Hematoloji, kan bilimi anlamına gelir ve kan bozukluklarıyla ilgilenen bilim dalına verilen isimdir.

Hematoloji, İç Hastalıklar (Dahiliye) tıbbi biriminin iç branşıdır. Bu alan, genellikle lenfatik organlara, kemik iliğine, kan sayımı düzensizliklerine, trombosit düzensizliklerine odaklanır. Lenf bezleri, timus, dalak ve lenfoid dokusu dahil tüm kan hücreleri tarafından beslenen organlar, hematolojinin uzmanlık alanına girer.

HGB, hemoglobin proteinin kısa ismidir. Hemoglobin, solunum organlarından dokulara oksijen, dokulardan organlara karbondioksit ve proton gazlarını taşır. HGB, eritrositlerin içinde bulunan, başlıca sentez yeri kemik iliği olan, demir içeren moleküllerle bağlı proteindir.

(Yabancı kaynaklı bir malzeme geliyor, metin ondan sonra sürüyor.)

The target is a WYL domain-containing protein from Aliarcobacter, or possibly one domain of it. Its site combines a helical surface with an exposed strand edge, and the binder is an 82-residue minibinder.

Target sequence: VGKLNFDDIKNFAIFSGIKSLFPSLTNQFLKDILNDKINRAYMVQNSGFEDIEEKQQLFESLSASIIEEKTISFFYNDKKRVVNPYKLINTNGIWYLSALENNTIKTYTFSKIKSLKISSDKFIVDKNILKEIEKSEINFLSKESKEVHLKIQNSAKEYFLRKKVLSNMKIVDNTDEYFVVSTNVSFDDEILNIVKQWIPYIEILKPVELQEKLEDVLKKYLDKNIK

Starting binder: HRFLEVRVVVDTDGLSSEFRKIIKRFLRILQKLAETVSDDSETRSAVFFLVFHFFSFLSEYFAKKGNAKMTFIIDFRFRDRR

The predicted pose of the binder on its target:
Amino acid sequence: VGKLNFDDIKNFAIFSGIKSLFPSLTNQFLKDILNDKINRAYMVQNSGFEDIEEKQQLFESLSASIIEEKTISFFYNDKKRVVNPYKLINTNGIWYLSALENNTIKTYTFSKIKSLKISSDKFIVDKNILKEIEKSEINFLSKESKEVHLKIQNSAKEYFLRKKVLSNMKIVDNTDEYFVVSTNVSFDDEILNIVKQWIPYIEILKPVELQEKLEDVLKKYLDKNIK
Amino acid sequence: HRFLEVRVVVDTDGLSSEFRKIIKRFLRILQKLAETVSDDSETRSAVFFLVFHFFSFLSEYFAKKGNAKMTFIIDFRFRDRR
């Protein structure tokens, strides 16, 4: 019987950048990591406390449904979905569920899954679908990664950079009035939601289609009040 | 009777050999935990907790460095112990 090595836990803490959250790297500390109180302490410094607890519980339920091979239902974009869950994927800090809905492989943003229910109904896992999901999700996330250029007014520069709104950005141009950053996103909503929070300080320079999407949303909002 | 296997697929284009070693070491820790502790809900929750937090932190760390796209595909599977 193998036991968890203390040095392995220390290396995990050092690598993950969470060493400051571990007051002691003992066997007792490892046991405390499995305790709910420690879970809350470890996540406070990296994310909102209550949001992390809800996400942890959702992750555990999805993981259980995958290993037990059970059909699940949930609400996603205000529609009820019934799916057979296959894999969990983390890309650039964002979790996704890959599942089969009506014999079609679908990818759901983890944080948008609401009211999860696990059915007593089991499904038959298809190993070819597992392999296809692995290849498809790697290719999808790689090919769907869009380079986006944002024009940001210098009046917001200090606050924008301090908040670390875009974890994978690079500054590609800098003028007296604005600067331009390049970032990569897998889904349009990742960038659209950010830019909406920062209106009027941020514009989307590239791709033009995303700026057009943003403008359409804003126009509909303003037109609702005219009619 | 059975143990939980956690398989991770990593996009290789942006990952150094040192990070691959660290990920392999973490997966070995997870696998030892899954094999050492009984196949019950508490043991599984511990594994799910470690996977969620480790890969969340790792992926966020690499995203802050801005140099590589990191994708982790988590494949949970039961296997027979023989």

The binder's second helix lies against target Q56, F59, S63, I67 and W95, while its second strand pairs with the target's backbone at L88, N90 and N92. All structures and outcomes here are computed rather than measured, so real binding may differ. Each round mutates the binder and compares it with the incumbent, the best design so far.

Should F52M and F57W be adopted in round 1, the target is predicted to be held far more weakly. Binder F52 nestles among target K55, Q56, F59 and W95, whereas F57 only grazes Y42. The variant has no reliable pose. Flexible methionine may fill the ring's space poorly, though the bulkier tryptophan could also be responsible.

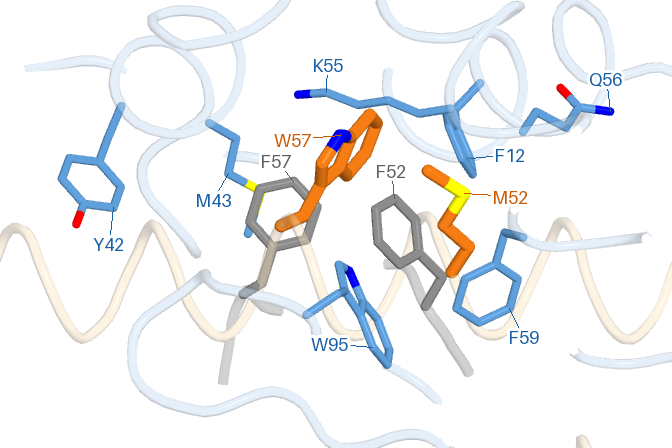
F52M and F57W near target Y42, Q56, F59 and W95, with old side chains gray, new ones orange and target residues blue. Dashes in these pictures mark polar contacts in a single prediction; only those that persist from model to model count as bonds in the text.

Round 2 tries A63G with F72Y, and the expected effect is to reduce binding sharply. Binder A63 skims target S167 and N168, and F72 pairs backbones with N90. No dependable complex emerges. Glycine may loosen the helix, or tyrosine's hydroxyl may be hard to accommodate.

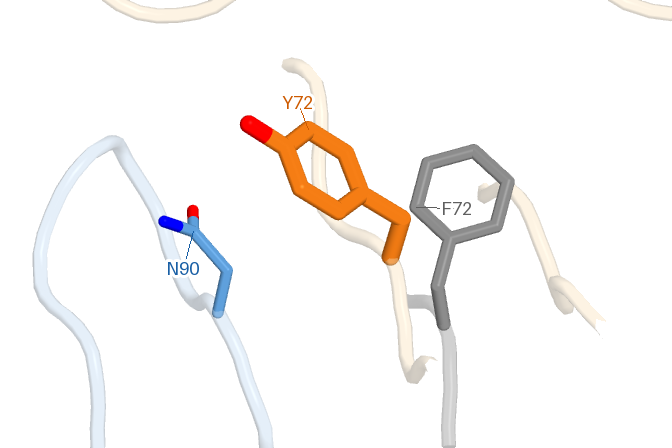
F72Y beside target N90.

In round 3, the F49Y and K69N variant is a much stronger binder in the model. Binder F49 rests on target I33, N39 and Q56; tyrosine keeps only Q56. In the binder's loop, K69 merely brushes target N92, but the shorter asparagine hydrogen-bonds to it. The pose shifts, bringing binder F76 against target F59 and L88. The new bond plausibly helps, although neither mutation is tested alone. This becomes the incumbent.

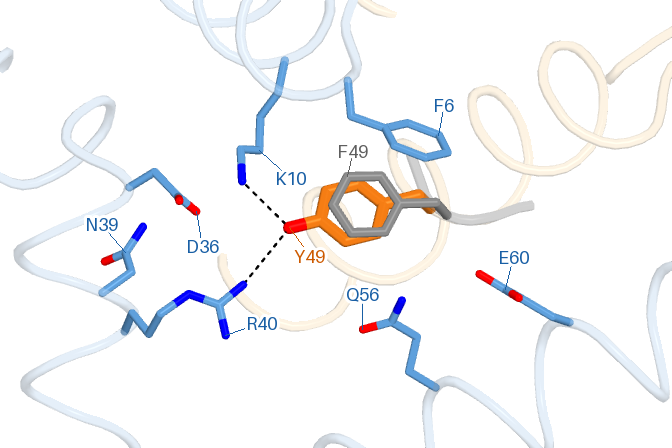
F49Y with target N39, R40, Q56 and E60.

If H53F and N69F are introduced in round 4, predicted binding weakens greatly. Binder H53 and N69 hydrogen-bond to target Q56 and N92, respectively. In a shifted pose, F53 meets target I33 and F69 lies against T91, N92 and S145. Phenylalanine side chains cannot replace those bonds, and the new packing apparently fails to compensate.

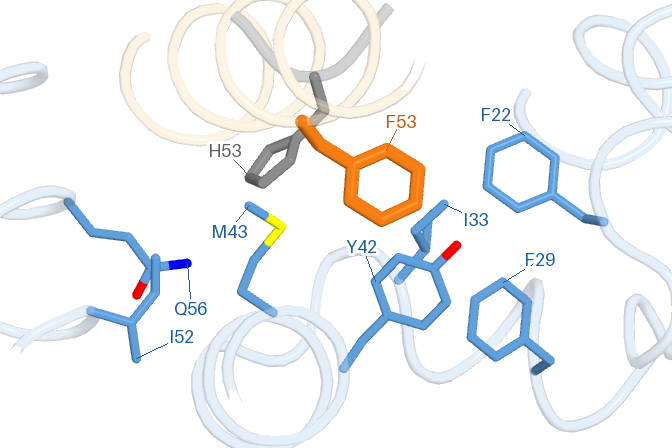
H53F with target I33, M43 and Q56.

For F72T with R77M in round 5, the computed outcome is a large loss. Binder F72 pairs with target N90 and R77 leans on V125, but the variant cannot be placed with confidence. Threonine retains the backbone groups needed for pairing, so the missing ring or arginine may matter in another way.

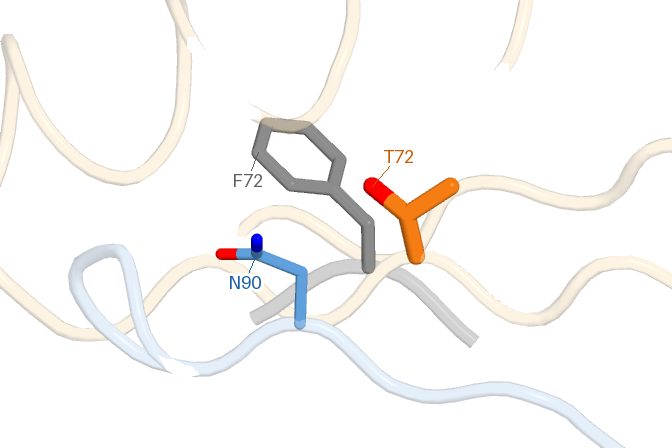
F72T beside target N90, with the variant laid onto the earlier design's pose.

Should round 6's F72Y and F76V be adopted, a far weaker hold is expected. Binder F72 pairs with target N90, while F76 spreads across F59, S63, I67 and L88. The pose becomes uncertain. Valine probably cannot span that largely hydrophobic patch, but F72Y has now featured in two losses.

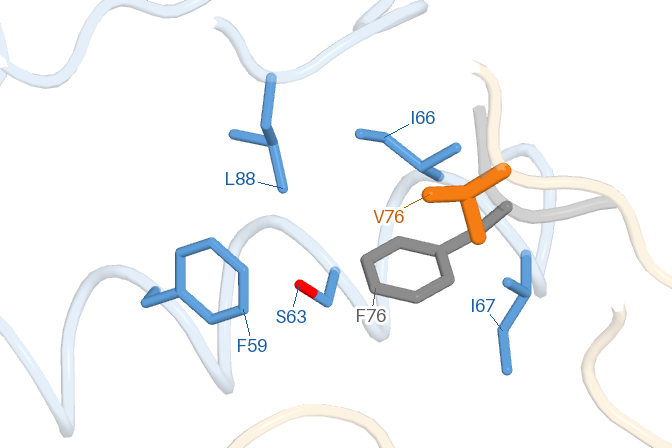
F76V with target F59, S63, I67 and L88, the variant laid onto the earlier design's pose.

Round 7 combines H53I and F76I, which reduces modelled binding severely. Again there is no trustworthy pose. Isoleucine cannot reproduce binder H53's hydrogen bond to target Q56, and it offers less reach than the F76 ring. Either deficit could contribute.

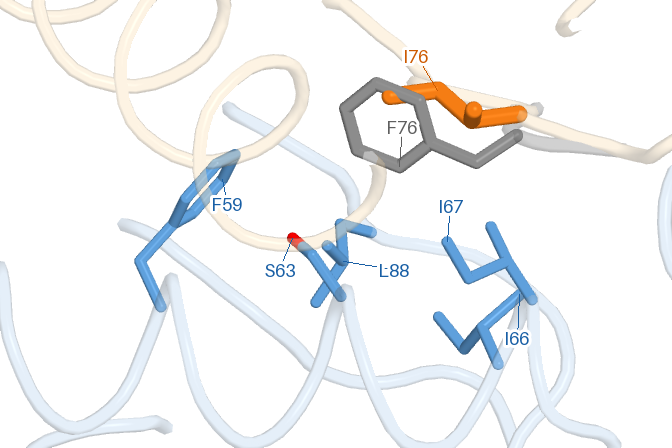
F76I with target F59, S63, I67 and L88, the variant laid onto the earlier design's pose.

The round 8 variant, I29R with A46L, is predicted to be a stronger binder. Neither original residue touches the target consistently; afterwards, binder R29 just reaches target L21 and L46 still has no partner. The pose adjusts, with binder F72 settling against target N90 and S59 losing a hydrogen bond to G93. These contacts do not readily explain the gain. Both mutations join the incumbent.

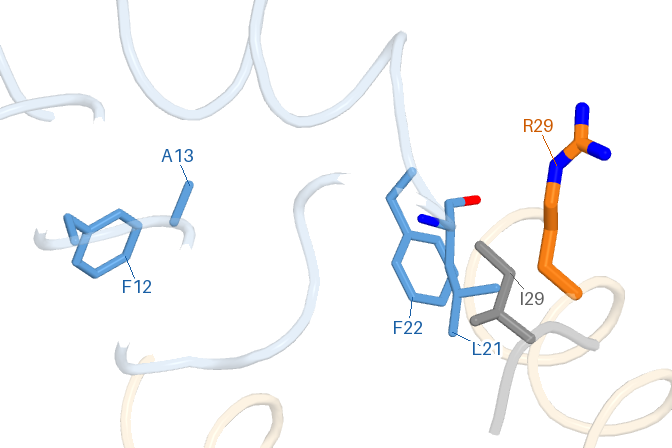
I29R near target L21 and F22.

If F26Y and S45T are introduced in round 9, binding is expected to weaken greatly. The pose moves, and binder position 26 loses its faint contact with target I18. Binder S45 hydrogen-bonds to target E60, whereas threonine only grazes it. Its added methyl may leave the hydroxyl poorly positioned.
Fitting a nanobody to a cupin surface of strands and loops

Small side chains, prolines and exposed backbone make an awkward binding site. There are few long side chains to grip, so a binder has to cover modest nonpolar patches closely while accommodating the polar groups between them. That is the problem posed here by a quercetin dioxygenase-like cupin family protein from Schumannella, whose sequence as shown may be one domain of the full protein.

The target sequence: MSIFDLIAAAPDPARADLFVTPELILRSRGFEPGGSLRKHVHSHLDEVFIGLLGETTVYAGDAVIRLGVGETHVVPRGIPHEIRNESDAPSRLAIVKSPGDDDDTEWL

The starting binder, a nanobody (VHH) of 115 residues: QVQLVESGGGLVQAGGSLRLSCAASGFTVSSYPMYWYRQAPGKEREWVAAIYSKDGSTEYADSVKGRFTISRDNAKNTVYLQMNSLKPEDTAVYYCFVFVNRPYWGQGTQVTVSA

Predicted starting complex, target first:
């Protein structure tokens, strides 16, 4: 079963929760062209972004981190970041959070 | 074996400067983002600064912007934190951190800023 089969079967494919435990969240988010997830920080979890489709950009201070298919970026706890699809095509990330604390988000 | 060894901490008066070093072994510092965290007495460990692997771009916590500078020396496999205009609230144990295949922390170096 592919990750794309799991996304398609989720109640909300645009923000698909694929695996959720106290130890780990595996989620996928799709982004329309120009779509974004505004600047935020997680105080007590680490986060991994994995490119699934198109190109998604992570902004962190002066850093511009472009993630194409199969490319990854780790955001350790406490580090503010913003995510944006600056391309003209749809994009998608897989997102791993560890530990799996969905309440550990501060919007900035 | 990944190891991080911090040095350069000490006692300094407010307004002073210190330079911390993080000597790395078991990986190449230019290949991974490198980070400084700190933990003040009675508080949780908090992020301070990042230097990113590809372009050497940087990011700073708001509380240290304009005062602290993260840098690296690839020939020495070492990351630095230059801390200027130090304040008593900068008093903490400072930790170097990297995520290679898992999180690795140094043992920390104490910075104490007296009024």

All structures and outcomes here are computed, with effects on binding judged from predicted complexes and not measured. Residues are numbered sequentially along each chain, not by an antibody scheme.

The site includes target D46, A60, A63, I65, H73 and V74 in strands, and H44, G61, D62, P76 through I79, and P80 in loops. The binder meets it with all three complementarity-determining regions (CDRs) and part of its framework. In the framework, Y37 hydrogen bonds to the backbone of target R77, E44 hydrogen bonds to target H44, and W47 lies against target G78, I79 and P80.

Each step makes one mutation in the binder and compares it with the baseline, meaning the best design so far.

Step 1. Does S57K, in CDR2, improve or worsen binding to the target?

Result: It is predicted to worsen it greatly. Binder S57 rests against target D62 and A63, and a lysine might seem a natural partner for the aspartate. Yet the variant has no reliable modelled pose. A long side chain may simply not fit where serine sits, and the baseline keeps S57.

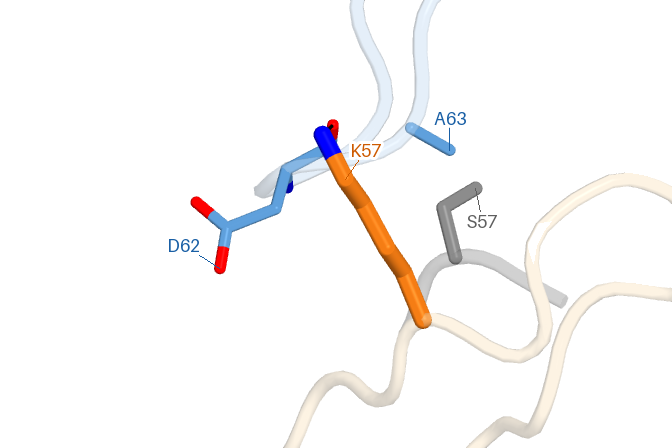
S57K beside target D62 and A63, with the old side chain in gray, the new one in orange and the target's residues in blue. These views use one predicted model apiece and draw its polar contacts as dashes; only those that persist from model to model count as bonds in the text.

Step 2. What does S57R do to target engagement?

WBC, akyuvar, beyaz kan hücresi ve lökosit aynı anlama gelmektedir. Asıl görevi vücudumuzda enfeksiyonlarla mücadele etmek olan bu beyaz kan hücrelerinde, zaman içinde artış veya azalma gözlemlenebilir.

Lökositler, mikroskop altında incelendiği zaman farklı görüntüler gösteren bir grup hücredir. Bu hücreler, vücuda giren mikrop ve virüs gibi hastalık etkenleri gibi yabancı cisimlerle mücadelede görev alır.

Eritrosit, yapısında bulunan, kana kırmızı rengini veren hemoglobin ile dokular arasında karbondioksit ve oksijen gibi gazların taşınmasını sağlayan alyuvarlardır.

Trombositler, kanamaya karşı vücudumuzu koruyan hücrelerdir. Kan sıvısı içinde birbirlerinden ayrı yüzerler ve kanama halinde ilgili bölgeye yapışarak kanın sıvı kısmında bulunan pıhtılaşmada görevli diğer elemanlarla pıhtı oluşumuna yardımcı olur.

Koagülasyon, kanın pıhtılaşması anlamına gelir. Kanamanın durmasında önemli birimlerden biridir ve olası bir yaralanma halinde reaksiyon oluşumuna engel olmaya, kanın pıhtılaşma sürecini hızlandırmaya çalışır.